1. understand the Second Law of Thermodynamics and the Third Law of Thermodynamics.  
2. understand entropy, disorder, spontaneity and work (sample and follow-up problems 20.1, 20.2, and 20.3).
3. describe how reaction spontaneity is governed by the thermal energy changes and the entropy changes within the system;
   
4. understand free energy (G), work and the relationship between G° and the spontaneity of a process. Solve for G° given the data for H° and S° (sample and follow-up problems 20.4). Read and understand Table 20.1.
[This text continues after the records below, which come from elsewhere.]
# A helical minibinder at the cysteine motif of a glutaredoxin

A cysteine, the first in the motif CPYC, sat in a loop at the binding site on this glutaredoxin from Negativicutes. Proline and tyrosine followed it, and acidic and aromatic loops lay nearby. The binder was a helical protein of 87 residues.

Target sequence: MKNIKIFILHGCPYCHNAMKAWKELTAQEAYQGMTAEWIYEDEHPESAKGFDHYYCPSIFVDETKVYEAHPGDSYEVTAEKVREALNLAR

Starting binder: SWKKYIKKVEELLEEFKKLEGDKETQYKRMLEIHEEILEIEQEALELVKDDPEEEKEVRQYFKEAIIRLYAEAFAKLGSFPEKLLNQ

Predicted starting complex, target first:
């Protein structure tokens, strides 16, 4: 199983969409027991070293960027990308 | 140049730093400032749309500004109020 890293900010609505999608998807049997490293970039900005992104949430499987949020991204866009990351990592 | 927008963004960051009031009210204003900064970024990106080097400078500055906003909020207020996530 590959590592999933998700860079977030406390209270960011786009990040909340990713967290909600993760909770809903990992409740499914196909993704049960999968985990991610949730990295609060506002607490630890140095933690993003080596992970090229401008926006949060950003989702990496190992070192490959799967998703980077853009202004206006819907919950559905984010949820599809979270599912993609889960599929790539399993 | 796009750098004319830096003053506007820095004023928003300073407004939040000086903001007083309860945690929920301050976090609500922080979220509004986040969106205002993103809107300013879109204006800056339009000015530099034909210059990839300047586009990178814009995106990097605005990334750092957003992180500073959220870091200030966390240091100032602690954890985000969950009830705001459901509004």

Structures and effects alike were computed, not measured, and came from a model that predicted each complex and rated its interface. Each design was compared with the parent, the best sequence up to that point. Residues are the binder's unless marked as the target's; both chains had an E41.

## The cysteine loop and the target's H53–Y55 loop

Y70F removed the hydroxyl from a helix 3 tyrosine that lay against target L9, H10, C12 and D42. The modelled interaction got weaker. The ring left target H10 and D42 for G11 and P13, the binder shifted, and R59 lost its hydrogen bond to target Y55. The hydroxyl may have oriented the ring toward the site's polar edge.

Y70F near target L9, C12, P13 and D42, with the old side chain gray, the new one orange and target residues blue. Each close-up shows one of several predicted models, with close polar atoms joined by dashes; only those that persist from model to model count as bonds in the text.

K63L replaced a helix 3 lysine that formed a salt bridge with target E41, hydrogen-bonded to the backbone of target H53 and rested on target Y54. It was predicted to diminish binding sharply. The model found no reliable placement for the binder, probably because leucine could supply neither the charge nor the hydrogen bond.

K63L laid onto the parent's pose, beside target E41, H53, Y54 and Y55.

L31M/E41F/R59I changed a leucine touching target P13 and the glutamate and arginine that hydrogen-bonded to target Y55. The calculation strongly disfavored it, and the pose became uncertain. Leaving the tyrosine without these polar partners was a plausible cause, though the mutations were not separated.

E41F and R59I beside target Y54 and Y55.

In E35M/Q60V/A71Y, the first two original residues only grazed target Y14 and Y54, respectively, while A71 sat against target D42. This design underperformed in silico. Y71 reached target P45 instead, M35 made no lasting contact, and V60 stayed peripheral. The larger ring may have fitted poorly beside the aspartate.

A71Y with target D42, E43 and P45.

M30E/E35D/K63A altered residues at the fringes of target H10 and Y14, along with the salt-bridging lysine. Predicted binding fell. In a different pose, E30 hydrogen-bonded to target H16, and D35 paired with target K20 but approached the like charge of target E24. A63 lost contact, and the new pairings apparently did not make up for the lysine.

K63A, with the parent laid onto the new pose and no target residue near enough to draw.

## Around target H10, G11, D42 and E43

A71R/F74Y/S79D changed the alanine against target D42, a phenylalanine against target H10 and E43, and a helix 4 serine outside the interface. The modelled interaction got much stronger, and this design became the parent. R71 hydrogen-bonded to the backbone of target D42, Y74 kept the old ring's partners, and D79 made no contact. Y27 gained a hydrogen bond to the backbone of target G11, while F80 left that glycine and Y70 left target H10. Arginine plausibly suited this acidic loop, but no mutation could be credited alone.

Objectives: To meet the requirements of Goal II, you must be able to:

1. determine the oxidation number for each of its constituent elements given a chemical species (compound or ion).
2. use a periodic table to predict the range of oxidation numbers for a given element and relate the range of observed oxidation numbers for an element to chemical properties.
3. relate the Stock system and IUPAC nomenclature of oxo-acids and their salts to oxidation number.
4. balance redox equations using the half-reaction method:

identify the species oxidized and the species reduced in an oxidation reduction reaction and identify the oxidizing agent and the reducing agent,

Objectives: To meet the requirements of Goal III, you must be able to:

1. given the components of a spontaneous redox reaction, diagram a voltaic cell formed from these components and label completely as in Figure 21.5. 
2. translate a given redox reaction into a cell diagram and vice versa. 
3. define electromotive force (emf) and describe the conditions under which emf is equal to the standard cell potential, E°.
4. describe the standard hydrogen electrode (SHE) and know:
   • the convention agreed upon for this electrod
   • how SHE has been used to derive a table of standard reduction potentials.
5. use standard reduction potentials to:
   • identify and/or design spontaneous redox reactions
   • calculate standard cell potential;
   • alculate cell potential for non-standard reagent concentrations using the Nernst equation.
   • understand the key features of the dry cell, alkaline dry cell, lead storage battery and the hydrogen-oxygen fuel cell.
   • explain corrosion and how it is prevented with emphasis on the corrosion of iron and steel products.

Objectives: To meet the requirements of Goal IV, you must be able to:

1. use a table of standard reduction potentials to predict the products of electrolysis in an electrolytic cell.
2. perform stoichiometric calculations for electrochemical reactions.
3. recognize applications of electrolysis to production and purification of active metals and electroplating.